WASHINGTON, May 2, 2013 /PRNewswire-USNewswire/ -- The AFL-CIO and the Utility Workers Union of America are urging shareholders of FirstEnergy (NYSE: FE) to vote "against" the company's advisory vote on compensation for its named executive officers — also known as the "Say-on-Pay" vote.

The AFL-CIO and UWUA also recommend that FirstEnergy's shareholders "withhold" their votes from all five director nominees who are members of the Board of Directors' Compensation Committee — Robert B. Heisler, Jr., Ted J. Kleisner, Christopher J. Pappas, Catherine A. Rein, and Wes M. Taylor — and vote "for" three shareholder proposals recommending reforms in the company's executive pay practices.

The AFL-CIO and the UWUA are encouraging shareholders to vote against FirstEnergy's Say-on-Pay resolution because CEO Anthony Alexander's total compensation went up 27 percent in 2012 to $23.3 million, despite the company's poor performance last year. The company's revenues, net income and earnings per share all fell in 2012.

The two organizations urge shareholders to withhold their votes from the entire Compensation Committee because of the directors' failure to respond to shareholder concerns about executive compensation. Despite the company's poor performance, the Compensation Committee also voted to give Mr. Alexander a $9.3 million restricted stock retention package.

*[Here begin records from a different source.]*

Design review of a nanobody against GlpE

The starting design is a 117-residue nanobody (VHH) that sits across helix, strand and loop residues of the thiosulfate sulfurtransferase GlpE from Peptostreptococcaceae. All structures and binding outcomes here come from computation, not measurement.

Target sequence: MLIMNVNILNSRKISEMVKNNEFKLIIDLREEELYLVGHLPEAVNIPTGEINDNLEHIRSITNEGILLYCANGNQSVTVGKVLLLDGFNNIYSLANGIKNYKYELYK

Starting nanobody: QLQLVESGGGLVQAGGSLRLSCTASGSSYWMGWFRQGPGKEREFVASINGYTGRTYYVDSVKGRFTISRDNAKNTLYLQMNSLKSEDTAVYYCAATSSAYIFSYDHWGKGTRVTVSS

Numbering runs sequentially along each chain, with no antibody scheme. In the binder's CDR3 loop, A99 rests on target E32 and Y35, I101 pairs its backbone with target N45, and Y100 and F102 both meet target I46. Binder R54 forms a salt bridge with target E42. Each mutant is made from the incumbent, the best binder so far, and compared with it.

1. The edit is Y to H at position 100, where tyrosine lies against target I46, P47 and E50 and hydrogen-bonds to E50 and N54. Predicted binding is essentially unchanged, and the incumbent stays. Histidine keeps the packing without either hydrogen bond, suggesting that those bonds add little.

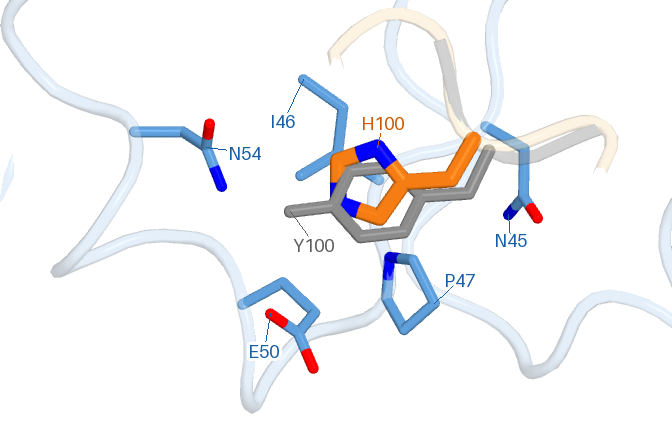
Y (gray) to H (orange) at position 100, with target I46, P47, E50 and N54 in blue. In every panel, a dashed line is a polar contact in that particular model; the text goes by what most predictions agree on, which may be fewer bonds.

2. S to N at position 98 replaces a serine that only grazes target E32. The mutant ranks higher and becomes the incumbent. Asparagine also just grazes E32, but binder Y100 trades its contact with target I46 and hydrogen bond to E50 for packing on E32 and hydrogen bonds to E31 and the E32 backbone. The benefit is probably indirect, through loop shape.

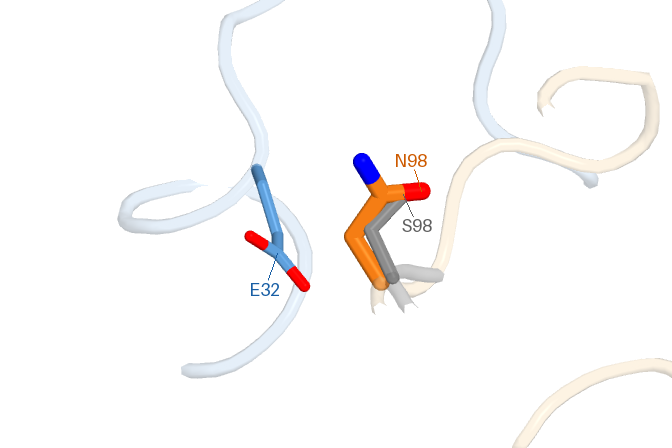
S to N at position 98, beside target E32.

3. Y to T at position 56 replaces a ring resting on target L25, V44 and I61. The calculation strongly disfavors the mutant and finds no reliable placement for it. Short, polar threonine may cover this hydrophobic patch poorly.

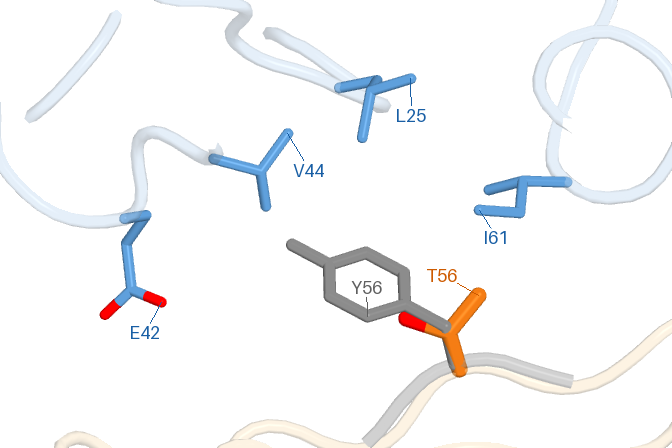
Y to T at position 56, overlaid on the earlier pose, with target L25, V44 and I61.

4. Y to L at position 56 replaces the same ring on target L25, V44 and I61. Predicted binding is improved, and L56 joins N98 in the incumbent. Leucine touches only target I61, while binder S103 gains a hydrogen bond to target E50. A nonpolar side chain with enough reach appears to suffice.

The three shareholder proposals seeking to reform the company's executive pay practices include a proposal submitted by UWUA which urges the Board of Directors to end the practice of benchmarking the CEO's total compensation to that of peer companies. According to the proposal, this practice has contributed to a year-after-year ratcheting up of CEO pay at FirstEnergy without regard to corporate performance.

A shareholder proposal submitted by the AFL-CIO recommends that retirement benefits for senior executives that offer preferential benefit formulas compared to other employees should be submitted to shareholders for approval.  Another proposal encourages the retention of a significant portion of equity awards by senior executives until they reach retirement age or leave the company.